### The input
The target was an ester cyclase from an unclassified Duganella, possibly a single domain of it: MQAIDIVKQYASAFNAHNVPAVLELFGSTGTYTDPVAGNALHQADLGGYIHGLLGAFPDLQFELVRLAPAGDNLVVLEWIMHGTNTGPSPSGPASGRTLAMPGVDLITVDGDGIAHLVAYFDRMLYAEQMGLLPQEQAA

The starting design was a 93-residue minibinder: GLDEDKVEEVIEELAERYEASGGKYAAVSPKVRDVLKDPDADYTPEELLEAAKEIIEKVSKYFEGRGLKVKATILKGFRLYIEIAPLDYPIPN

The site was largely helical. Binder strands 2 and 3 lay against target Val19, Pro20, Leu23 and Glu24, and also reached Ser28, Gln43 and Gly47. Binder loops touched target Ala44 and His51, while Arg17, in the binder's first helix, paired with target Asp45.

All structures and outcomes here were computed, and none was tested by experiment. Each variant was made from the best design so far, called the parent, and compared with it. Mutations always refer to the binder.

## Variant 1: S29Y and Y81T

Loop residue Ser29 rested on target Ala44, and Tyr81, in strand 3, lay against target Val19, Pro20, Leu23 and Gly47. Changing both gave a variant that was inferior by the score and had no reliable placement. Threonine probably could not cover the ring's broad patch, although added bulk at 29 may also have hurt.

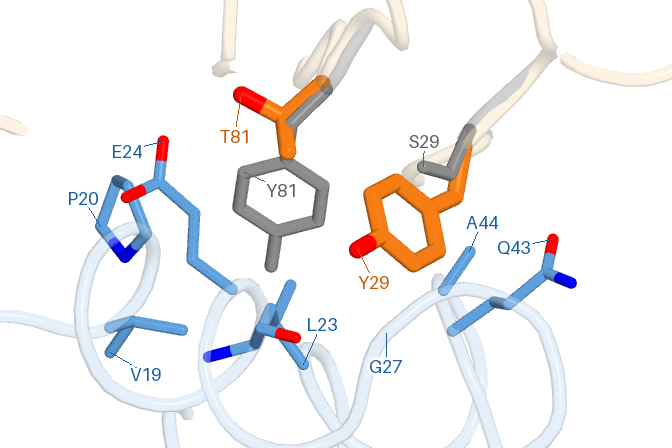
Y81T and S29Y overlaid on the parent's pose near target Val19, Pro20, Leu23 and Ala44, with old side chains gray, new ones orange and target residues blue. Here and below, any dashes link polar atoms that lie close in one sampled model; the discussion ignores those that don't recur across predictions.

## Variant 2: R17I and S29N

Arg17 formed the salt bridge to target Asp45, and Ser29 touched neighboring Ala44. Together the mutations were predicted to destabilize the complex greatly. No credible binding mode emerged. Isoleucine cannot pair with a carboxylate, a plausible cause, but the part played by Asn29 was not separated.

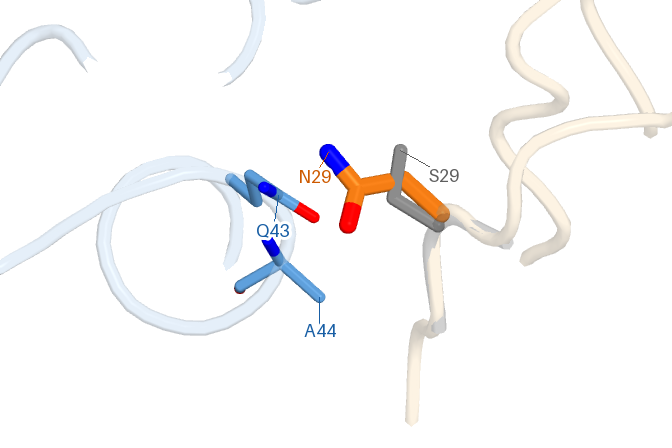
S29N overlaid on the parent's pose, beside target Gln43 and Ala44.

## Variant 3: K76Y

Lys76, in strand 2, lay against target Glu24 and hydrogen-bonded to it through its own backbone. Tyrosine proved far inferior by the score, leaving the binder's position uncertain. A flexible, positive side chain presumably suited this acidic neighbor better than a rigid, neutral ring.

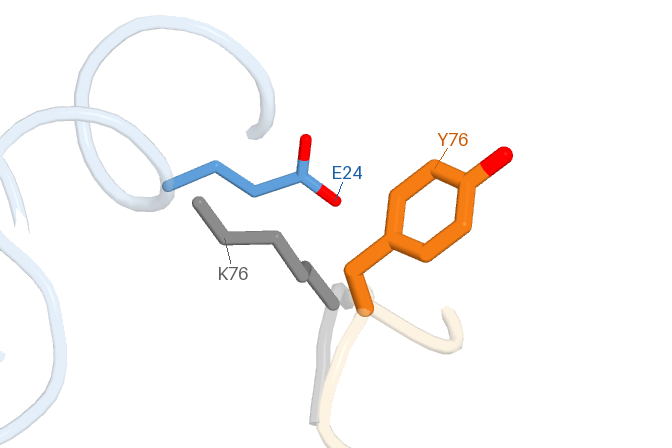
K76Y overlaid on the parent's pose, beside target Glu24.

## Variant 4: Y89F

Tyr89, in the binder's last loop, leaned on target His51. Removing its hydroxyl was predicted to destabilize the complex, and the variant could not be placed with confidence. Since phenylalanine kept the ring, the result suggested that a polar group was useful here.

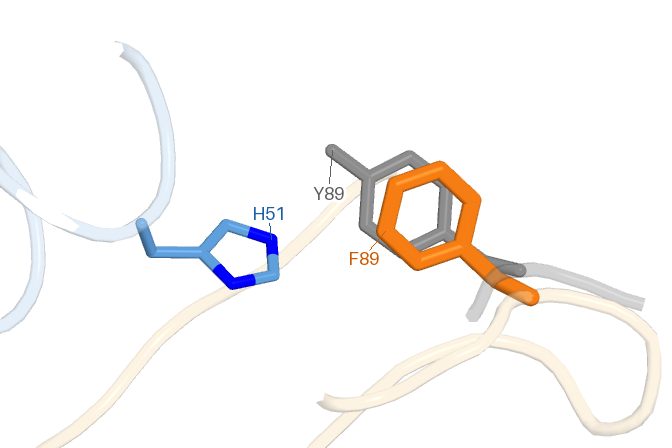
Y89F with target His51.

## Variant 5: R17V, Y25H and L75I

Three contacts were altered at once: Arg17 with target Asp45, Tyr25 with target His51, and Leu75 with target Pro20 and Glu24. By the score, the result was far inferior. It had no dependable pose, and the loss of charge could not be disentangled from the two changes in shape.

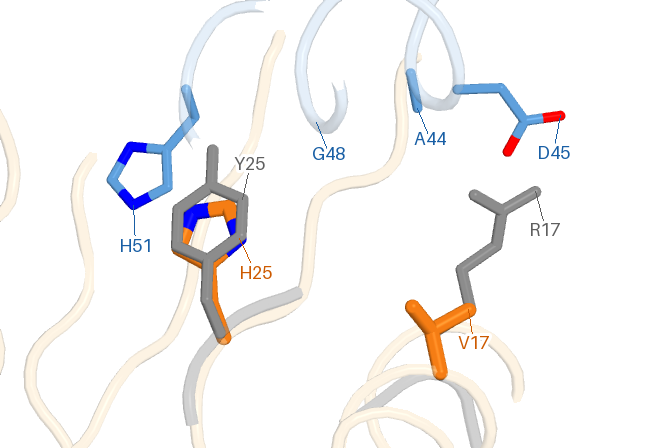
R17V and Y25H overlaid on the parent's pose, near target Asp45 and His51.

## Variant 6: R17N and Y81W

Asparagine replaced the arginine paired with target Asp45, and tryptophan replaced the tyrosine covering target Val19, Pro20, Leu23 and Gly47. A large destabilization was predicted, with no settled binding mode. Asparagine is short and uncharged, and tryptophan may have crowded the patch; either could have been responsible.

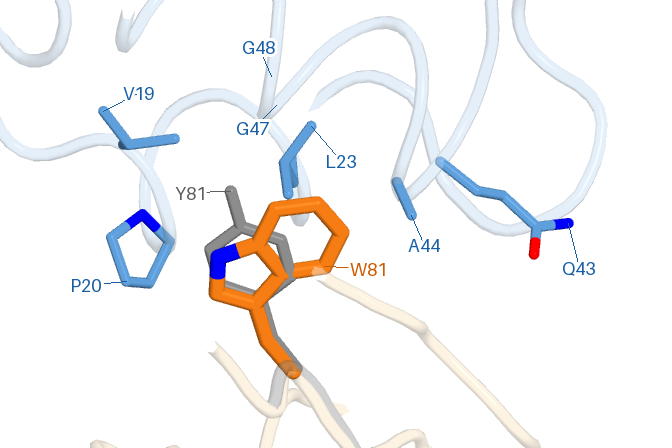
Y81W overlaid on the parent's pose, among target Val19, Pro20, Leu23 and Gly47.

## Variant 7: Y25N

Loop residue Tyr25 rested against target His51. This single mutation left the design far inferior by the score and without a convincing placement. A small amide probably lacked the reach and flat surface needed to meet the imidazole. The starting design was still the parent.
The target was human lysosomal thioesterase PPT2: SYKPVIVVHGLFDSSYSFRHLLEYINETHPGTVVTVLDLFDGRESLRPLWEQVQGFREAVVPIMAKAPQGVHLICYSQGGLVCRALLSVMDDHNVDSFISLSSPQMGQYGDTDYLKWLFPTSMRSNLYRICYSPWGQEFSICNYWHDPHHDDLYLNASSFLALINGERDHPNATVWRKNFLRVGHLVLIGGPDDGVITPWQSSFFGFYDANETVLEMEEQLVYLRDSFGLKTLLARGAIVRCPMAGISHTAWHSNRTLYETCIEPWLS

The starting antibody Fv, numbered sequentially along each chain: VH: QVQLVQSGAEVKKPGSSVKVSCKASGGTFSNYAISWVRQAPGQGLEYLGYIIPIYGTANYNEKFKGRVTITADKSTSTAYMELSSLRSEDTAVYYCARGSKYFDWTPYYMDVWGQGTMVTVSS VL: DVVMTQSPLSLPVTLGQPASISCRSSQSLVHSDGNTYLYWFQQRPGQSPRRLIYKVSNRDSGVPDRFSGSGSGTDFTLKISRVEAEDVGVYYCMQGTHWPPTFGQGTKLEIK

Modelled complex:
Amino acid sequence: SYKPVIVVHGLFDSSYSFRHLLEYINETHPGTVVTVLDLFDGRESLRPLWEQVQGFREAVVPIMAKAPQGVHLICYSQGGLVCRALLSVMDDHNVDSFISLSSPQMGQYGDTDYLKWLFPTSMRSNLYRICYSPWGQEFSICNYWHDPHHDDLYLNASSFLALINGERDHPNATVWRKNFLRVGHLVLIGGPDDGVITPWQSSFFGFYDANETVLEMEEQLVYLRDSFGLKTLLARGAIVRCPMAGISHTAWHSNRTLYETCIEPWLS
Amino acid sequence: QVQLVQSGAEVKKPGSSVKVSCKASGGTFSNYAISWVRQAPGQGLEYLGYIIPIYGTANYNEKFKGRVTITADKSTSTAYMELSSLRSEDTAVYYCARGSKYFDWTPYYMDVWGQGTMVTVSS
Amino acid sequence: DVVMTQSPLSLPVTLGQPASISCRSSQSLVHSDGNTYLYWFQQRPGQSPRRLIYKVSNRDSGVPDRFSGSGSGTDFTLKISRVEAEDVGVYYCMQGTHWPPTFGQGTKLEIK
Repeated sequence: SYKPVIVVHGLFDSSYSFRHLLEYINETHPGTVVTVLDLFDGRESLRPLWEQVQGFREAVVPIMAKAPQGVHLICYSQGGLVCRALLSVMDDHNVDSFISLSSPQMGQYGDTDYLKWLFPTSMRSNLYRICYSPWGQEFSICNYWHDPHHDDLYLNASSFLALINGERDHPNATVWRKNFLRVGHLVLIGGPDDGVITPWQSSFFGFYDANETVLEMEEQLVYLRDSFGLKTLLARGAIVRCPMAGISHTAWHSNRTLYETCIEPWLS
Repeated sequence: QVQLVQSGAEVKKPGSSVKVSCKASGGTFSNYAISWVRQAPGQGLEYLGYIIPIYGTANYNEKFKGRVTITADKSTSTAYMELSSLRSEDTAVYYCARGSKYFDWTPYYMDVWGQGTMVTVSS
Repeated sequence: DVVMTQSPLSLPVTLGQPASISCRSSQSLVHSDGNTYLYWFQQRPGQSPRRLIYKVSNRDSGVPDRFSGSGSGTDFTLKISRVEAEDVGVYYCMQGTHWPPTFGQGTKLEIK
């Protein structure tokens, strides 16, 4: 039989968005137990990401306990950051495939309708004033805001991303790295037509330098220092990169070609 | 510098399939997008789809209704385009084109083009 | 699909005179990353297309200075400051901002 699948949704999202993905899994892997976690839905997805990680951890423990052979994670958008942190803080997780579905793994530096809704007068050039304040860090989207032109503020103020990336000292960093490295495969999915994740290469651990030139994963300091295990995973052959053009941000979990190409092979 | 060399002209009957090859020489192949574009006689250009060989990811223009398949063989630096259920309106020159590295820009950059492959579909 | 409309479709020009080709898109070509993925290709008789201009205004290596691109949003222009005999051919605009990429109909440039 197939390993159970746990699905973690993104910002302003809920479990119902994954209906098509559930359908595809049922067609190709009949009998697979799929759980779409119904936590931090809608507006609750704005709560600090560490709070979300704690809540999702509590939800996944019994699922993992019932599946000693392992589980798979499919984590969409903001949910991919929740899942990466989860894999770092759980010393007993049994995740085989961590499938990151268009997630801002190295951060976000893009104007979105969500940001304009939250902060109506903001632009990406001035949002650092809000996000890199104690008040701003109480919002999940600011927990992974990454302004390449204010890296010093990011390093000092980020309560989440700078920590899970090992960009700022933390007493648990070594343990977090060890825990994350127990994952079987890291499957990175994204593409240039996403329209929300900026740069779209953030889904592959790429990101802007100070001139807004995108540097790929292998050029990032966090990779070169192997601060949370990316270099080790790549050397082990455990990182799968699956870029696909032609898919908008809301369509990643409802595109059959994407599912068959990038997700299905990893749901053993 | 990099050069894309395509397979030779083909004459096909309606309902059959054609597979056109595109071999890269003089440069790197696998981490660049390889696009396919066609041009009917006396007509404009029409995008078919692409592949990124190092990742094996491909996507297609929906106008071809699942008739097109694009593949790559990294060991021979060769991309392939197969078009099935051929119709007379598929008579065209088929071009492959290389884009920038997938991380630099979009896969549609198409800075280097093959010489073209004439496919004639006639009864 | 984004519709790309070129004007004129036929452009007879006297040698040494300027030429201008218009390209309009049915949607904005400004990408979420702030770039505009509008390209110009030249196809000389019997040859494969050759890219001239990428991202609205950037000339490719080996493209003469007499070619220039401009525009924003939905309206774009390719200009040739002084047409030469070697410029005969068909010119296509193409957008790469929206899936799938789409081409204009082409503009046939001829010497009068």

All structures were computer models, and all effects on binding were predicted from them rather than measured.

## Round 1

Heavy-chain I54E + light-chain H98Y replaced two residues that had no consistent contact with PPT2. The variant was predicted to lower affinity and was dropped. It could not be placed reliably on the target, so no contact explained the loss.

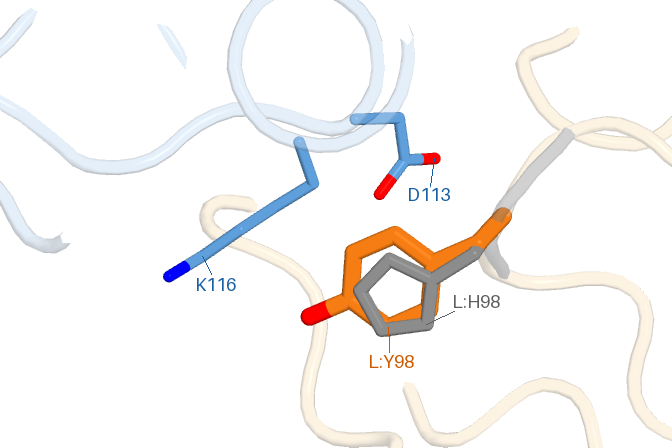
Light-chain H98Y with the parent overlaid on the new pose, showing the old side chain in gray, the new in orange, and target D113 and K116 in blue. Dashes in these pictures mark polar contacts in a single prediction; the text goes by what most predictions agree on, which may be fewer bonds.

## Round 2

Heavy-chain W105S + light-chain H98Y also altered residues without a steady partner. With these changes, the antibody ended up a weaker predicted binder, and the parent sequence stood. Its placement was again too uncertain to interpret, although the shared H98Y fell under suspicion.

### Your objective
When you reach the line holding "S29N overlaid on" in the listing above, begin retyping exactly, and stop once the line holding "## Variant 4: Y89F" is done; pictures stay out.

### Solution to this problem
S29N overlaid on the parent's pose, beside target Gln43 and Ala44.

## Variant 3: K76Y

Lys76, in strand 2, lay against target Glu24 and hydrogen-bonded to it through its own backbone. Tyrosine proved far inferior by the score, leaving the binder's position uncertain. A flexible, positive side chain presumably suited this acidic neighbor better than a rigid, neutral ring.

K76Y overlaid on the parent's pose, beside target Glu24.

## Variant 4: Y89F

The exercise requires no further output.